Manufacturers turning to start-ups for help with innovation

2 mins read

A new survey has revealed that manufacturing leaders are keen to make start-up collaboration part of their business strategies, with 82% believing it will help to accelerate digital transformation.

The survey, conducted by the Digital Catapult, found that manufacturers are increasingly looking to partner with start-ups to stimulate innovation, with nearly three quarters (73%) saying that collaborating with start-ups is part of their long-term business strategy.

The survey was carried out amongst 100 UK manufacturers and found that start-ups not only help to accelerate digital transformation objectives but give them access to creativity and skills they do not currently possess in-house.

However, only a quarter said collaborating with start-up businesses to experiment with technologies is a priority in the next 12 months, despite 92% of those who have already worked with a start-up saying they would do so again.
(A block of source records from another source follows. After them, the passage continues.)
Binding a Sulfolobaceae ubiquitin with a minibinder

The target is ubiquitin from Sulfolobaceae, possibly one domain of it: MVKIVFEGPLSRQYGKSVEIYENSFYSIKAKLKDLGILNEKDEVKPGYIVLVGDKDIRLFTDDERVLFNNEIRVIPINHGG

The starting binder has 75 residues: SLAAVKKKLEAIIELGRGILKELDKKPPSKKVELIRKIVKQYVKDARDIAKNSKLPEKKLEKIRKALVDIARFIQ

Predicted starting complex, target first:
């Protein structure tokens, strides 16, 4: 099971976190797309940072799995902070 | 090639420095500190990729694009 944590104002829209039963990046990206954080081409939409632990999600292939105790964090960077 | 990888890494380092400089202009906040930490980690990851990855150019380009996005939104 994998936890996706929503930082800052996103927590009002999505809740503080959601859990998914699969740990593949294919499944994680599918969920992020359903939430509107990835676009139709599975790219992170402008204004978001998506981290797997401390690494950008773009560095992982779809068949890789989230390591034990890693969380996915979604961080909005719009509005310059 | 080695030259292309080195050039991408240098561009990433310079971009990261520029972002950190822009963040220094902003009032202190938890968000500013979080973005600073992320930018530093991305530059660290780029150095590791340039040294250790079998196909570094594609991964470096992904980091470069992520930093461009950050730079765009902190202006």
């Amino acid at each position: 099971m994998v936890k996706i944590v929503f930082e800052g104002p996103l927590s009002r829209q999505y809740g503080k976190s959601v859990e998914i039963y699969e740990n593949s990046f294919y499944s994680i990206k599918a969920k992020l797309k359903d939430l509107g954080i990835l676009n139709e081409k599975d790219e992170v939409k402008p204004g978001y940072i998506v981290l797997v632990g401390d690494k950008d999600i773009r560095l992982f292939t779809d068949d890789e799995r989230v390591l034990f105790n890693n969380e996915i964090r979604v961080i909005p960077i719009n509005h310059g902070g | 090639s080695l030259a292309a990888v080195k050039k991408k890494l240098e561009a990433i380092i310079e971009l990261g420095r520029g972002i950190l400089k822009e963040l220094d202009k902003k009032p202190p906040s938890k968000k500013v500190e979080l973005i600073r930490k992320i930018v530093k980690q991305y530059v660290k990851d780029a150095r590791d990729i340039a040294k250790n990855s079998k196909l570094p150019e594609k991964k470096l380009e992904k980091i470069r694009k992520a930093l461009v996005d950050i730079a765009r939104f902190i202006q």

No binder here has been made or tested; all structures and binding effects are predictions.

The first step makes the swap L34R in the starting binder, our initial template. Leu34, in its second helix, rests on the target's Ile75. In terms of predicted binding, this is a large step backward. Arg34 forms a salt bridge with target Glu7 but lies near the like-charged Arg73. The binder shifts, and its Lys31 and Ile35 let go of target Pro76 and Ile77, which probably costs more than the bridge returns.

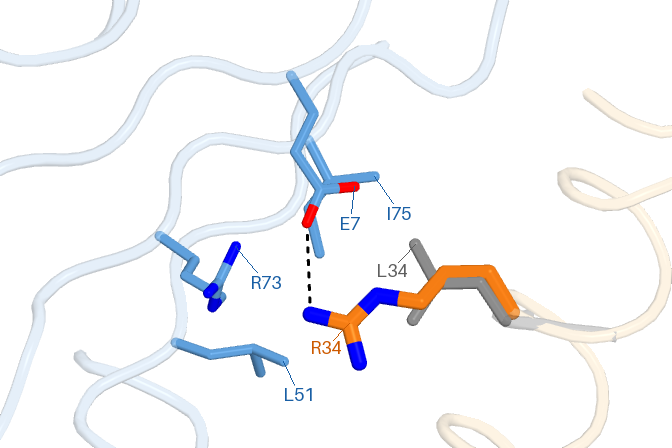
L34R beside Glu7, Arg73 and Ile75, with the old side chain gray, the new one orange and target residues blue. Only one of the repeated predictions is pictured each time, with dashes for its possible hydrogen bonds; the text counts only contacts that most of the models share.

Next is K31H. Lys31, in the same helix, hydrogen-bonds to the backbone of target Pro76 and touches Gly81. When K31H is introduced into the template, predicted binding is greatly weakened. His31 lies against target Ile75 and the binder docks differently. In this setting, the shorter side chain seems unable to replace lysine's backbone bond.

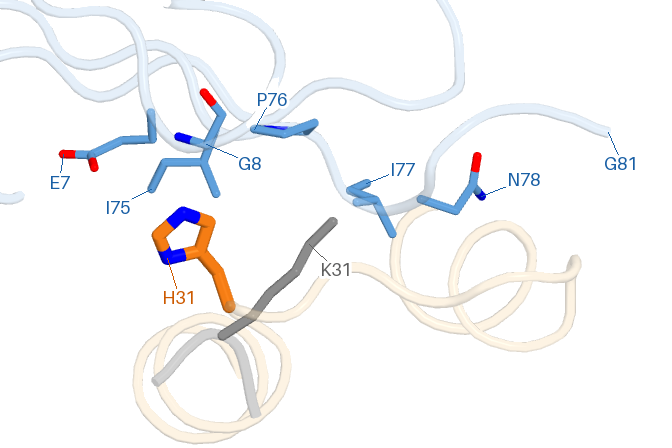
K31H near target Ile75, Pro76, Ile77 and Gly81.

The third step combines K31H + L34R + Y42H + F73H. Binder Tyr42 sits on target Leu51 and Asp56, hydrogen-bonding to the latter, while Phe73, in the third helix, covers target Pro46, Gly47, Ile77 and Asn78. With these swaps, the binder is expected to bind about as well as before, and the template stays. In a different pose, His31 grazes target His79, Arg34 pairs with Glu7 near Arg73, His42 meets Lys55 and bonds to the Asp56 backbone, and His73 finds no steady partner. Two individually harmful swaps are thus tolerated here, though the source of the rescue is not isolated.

Top barriers to manufacturing leaders working with start-ups included a fear of failure, and a lack of time.

When it comes to digital transformation more generally, a third listed risk of business disruption as a barrier and the survey suggests that risk-averse manufacturers could be missing out on key opportunities to innovate and absorb learnings from the more agile start-ups as a consequence.
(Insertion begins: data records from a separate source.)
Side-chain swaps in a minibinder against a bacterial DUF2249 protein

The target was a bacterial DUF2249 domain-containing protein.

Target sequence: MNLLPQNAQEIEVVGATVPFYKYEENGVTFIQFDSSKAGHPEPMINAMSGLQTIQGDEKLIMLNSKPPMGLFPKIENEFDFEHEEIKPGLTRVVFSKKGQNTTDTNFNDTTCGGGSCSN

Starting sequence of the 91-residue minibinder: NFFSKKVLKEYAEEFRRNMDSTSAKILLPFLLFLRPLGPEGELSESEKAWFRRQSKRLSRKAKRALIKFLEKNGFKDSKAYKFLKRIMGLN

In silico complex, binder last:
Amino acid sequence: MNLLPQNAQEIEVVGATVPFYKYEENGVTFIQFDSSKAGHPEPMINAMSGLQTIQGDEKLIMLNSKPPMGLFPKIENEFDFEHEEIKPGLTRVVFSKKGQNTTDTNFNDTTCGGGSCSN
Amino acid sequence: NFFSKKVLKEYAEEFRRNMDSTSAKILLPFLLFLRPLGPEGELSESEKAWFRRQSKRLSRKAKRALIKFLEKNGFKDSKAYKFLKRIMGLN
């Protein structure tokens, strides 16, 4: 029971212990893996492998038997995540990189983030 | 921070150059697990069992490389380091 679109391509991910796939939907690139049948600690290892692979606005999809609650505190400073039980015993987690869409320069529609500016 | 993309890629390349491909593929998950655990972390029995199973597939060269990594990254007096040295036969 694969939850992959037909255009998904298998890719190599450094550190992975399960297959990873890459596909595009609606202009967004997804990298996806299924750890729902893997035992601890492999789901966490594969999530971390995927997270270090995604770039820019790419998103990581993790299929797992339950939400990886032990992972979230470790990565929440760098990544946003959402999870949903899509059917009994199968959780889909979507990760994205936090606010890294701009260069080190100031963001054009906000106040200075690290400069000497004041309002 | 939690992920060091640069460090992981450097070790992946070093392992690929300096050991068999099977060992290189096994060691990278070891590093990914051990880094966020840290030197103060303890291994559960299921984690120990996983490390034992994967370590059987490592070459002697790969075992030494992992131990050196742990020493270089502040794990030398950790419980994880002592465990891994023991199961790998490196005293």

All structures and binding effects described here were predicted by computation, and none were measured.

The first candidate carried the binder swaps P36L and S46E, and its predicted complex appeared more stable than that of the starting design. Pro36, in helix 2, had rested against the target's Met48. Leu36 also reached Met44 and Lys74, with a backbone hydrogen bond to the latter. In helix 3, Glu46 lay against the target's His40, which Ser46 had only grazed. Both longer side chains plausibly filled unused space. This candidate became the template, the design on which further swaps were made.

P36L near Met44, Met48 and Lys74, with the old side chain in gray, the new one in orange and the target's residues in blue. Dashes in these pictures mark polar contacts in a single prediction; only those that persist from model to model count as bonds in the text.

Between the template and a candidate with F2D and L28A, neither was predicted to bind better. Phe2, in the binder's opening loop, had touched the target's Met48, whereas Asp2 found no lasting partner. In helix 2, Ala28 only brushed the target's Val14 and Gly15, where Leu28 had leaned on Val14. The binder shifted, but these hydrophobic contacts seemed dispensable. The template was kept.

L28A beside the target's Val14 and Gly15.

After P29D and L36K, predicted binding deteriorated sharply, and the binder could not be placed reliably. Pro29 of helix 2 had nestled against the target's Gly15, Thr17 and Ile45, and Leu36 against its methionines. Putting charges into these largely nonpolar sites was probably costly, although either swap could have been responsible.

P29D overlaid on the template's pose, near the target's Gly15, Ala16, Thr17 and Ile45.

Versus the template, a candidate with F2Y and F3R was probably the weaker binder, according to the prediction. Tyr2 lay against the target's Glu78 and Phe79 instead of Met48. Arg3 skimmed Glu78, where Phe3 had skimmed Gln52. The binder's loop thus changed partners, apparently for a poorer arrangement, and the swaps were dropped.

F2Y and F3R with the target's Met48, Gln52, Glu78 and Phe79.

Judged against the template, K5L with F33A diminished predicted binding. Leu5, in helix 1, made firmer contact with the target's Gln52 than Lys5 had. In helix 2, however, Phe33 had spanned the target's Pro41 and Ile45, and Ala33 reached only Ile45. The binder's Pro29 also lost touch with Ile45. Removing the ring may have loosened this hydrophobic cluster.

These survey results were announced as the Digital Catapult’s 12-month Made Smarter Technology Accelerator concluded, having resulted in four start-up-led minimum viable products (MVPs) being developed in record time for BAE Systems, Babcock International Group, Northumbrian Water Group and Safran Landing Systems.

Commenting Jeremy Silver, Digital Catapult CEO said: “As the impact of the pandemic continues to disrupt supply chains around the world, heading into 2022, manufacturing leaders are looking to find new ways to weather the storm and, at the same time, keep pace with the speed of digital technology development, which is increasing competition globally.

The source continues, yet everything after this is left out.